SEPTA Key is accepted on all SEPTA rapid transit lines (Broad Street, Market-Frankford, Norristown), buses, trolleys, trackless trolleys, and Regional Rail. SEPTA Key cards were formerly accepted on DART First State buses in northern New Castle County, Delaware. Starting January 1, 2021, SEPTA Key cards were no longer accepted on DART First State buses because the fareboxes cannot read the card to confirm the purchase of TrailPasses, and due to widespread fraudulent use.

== Contract and implementation ==
In 2007, SEPTA announced a plan to award a contract for an updated fare payment system by the end of the year. At the time, it was estimated the project would take about three years and cost approximately $100 million, based on the implementation of similar fare payment systems in other cities. After the bid deadline for contractors was extended several times, in 2011 the SEPTA Board awarded a $129.5 million contract to ACS Transport Solutions Group, a division of Xerox, with 2013 as a target date for completing the implementation.

By 2013, the project was said to be a few months behind schedule, with SEPTA's Chief Officer of New Payment Technology John McGee stating "That ball of steam isn't as large as we'd like, but we're still moving along." Roll out was expected first on SEPTA Regional Rail, with transit service to follow.

By 2019, total cost of the primary contract was $192.5 million, about $70 million more than planned.
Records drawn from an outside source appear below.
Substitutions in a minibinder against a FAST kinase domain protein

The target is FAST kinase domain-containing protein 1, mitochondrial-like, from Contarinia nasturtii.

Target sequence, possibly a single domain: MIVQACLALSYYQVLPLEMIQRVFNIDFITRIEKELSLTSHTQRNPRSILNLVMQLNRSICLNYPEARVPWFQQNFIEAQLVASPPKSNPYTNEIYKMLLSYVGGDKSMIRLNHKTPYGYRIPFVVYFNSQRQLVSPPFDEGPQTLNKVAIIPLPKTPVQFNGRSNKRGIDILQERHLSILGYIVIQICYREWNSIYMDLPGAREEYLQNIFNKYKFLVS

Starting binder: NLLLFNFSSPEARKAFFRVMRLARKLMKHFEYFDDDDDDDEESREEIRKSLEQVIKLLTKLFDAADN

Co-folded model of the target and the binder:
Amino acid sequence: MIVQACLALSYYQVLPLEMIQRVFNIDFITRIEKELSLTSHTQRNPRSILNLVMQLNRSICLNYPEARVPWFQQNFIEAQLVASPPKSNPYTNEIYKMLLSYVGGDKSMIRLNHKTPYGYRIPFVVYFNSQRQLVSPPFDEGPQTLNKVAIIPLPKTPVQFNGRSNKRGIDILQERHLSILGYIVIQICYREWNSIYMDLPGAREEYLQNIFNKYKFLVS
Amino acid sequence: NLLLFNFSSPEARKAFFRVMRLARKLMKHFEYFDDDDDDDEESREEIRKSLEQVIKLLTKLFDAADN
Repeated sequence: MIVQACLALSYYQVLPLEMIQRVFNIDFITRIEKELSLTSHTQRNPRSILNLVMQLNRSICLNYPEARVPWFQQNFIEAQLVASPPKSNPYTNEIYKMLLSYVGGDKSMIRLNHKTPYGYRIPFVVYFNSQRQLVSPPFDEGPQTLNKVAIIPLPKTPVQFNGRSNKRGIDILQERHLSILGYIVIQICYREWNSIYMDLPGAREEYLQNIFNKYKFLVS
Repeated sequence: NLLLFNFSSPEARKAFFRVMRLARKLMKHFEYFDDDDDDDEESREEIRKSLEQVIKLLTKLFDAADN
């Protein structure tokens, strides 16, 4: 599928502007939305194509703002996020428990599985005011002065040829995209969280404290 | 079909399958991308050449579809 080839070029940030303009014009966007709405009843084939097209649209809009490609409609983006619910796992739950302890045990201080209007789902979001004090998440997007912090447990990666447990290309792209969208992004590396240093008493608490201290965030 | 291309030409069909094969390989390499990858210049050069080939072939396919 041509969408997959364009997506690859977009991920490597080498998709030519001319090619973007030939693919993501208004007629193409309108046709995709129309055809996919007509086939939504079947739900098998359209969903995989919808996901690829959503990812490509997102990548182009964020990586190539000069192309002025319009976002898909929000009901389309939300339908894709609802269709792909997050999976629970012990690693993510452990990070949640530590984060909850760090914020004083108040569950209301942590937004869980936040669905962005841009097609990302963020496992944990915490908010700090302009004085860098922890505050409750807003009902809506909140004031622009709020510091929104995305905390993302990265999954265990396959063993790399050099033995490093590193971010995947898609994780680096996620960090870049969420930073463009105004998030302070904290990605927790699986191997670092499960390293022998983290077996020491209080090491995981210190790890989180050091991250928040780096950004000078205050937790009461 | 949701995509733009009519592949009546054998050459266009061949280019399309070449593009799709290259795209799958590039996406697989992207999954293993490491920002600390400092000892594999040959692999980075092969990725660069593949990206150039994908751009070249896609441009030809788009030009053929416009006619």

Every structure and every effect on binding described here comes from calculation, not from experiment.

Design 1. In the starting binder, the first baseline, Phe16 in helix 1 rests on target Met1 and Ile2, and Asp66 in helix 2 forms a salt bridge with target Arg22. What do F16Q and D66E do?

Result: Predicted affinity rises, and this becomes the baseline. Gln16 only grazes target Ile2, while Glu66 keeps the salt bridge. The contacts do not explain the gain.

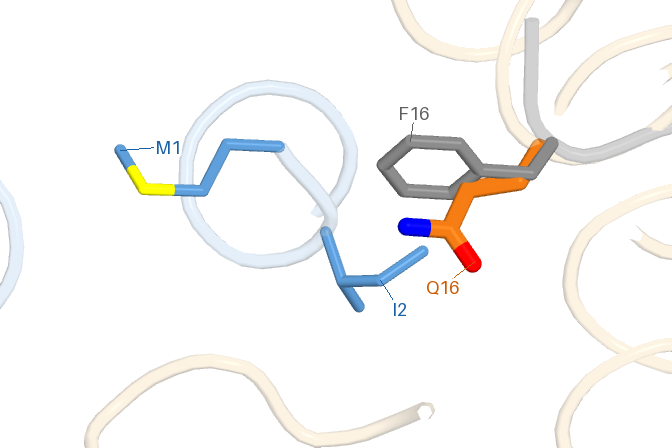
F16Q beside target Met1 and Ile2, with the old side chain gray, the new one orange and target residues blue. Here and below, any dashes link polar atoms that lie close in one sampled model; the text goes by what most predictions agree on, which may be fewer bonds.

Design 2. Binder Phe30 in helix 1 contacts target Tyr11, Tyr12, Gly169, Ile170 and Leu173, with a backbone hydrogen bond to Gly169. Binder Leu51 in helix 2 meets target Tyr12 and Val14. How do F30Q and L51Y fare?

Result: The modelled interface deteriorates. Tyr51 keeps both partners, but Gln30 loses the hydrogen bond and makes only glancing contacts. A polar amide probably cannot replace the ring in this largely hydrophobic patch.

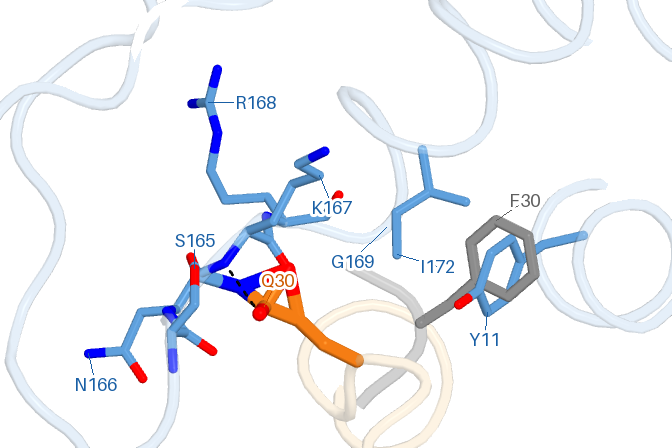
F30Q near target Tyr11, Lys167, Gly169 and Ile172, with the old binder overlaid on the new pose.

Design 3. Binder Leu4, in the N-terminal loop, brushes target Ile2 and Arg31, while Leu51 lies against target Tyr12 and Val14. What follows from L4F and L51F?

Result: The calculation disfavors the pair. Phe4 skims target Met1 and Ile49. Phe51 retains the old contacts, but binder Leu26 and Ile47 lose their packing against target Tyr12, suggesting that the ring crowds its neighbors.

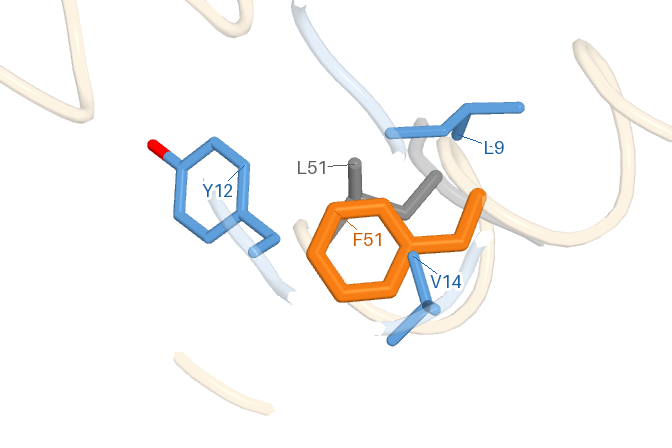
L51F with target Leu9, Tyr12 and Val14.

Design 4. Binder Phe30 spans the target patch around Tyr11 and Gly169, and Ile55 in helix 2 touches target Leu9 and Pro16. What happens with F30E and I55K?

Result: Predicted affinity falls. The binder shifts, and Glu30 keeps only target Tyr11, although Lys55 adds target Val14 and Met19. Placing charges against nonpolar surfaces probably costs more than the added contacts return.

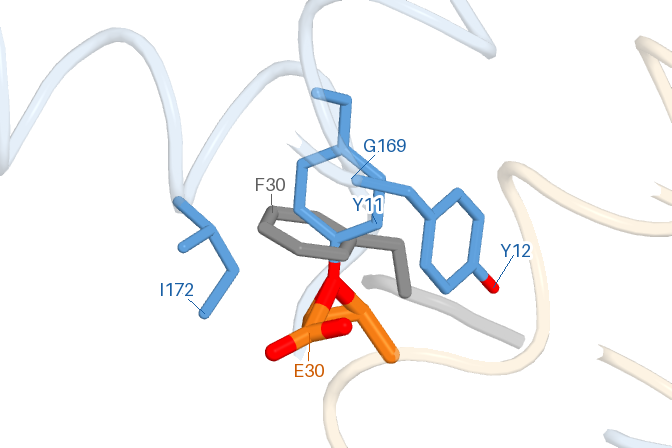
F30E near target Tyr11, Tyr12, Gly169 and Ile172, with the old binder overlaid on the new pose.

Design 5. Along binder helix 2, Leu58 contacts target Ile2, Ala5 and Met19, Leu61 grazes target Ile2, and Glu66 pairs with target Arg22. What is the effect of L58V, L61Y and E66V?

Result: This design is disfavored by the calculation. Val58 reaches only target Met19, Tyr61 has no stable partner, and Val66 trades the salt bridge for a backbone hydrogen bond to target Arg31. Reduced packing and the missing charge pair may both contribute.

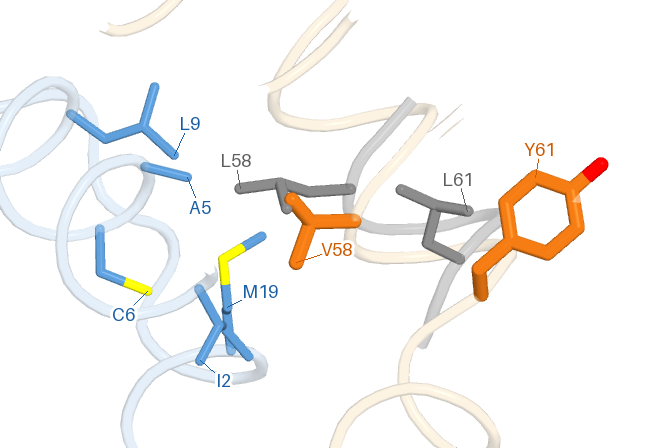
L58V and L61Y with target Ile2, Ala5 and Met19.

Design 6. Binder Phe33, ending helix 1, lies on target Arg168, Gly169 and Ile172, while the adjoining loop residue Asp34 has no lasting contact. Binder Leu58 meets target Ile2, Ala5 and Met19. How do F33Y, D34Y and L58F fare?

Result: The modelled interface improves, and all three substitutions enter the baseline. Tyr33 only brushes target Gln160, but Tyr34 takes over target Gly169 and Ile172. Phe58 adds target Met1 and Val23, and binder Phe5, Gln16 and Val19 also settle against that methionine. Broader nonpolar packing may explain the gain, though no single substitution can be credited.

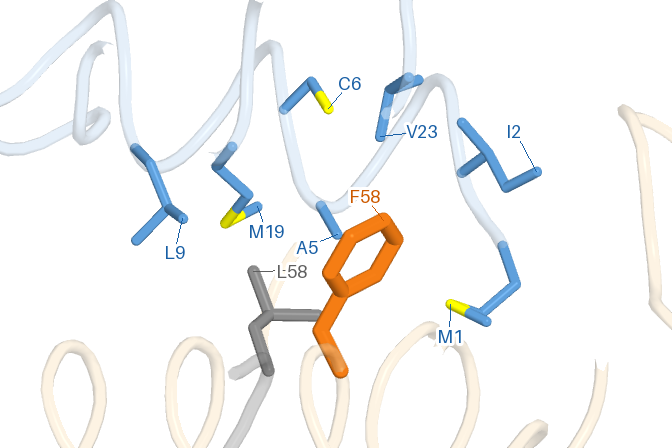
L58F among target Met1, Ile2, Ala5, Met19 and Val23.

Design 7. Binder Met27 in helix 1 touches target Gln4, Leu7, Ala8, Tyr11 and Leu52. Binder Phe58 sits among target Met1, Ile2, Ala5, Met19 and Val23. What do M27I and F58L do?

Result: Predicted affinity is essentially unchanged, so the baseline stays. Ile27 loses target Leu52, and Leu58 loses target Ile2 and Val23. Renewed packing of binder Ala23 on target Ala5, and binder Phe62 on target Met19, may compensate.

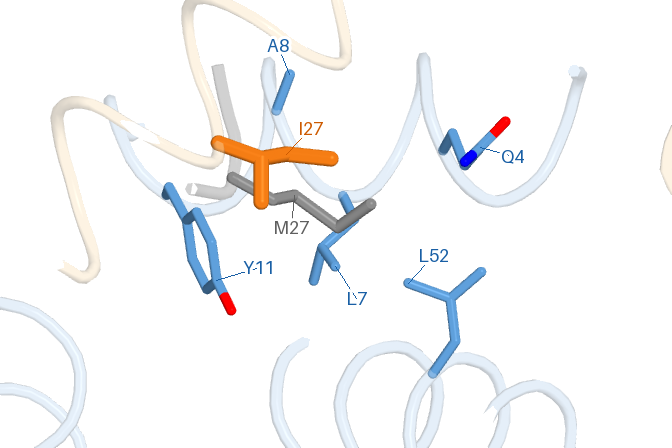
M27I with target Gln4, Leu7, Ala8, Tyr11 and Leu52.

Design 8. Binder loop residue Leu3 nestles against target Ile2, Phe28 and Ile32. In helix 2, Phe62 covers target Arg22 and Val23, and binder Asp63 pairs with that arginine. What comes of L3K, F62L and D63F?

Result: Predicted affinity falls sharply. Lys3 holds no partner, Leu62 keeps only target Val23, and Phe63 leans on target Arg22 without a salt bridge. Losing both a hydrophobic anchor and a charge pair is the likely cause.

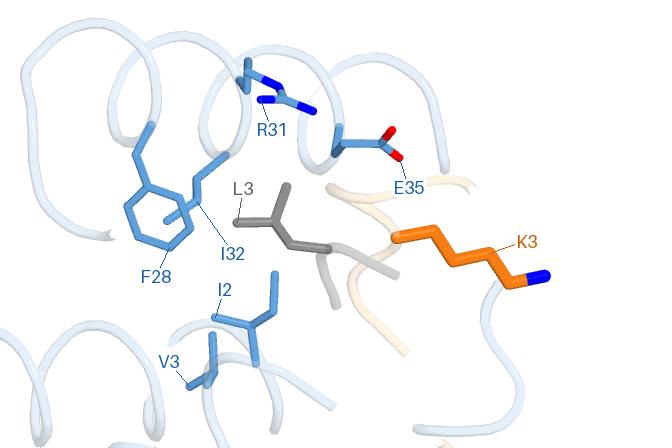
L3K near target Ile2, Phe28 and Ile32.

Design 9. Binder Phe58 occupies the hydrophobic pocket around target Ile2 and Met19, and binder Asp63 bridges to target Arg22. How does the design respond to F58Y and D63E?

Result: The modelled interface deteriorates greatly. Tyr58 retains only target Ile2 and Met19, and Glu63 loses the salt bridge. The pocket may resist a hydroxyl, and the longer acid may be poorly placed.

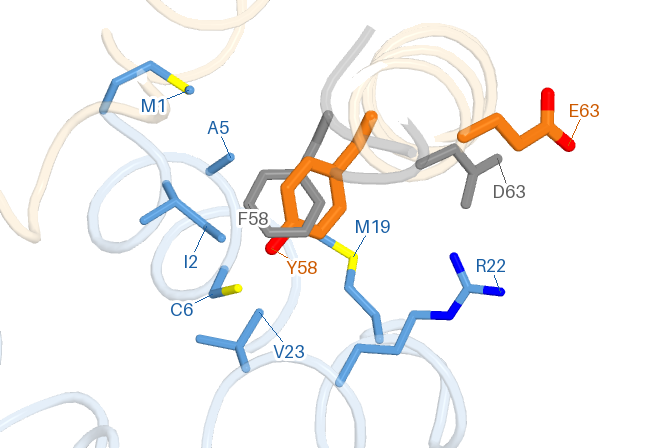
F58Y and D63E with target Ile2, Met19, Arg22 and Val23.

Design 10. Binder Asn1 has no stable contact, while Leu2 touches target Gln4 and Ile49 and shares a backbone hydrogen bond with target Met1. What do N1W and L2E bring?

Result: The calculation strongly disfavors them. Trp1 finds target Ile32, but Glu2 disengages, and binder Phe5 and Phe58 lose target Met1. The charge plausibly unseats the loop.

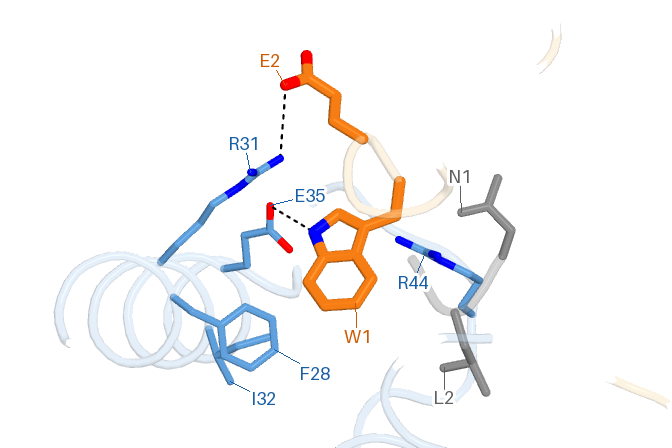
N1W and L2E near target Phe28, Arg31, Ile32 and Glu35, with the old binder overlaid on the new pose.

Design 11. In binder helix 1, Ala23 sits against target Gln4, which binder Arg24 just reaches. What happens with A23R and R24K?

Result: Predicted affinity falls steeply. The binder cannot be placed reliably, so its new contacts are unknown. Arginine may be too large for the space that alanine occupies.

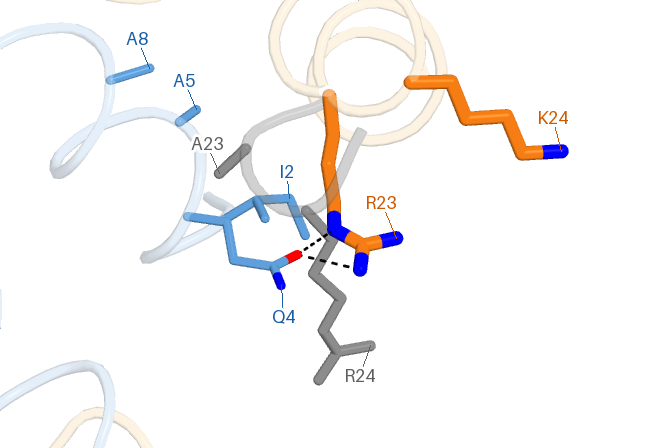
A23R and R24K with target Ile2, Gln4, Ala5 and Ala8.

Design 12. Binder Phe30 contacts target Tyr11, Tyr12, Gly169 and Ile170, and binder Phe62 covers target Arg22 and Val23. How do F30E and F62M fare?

As of September 2020, the total cost was $193.3 million.

== SEPTA Key Tix ==
In December 2022, SEPTA released a public beta of SEPTA Key Tix after a months-long closed trial. This feature allows for occasional riders to buy passes for all modes of rapid transit (except Regional Rail) from a smartphone that can be scanned as a ticket via QR code. The fares for SEPTA Key Tix are the same as those on SEPTA Key, which is at a discount to cash prices. The fare also includes one free transfer, which has been unavailable with cash fares since SEPTA did away with paper transfers. There have been some complaints about SEPTA Key Tix, which have included difficulties of using the platform, disuse of money stored in the "travel wallet" to buy tickets, and no integration with mobile payment services such as Apple Pay and Google Pay; however, SEPTA has announced plans to support those and other forms of contactless payment within the program in the near future. SEPTA announced that sales ended at the beginning of March 2026 for SEPTA Key Tix and that all passes held must be used by August 28, 2026.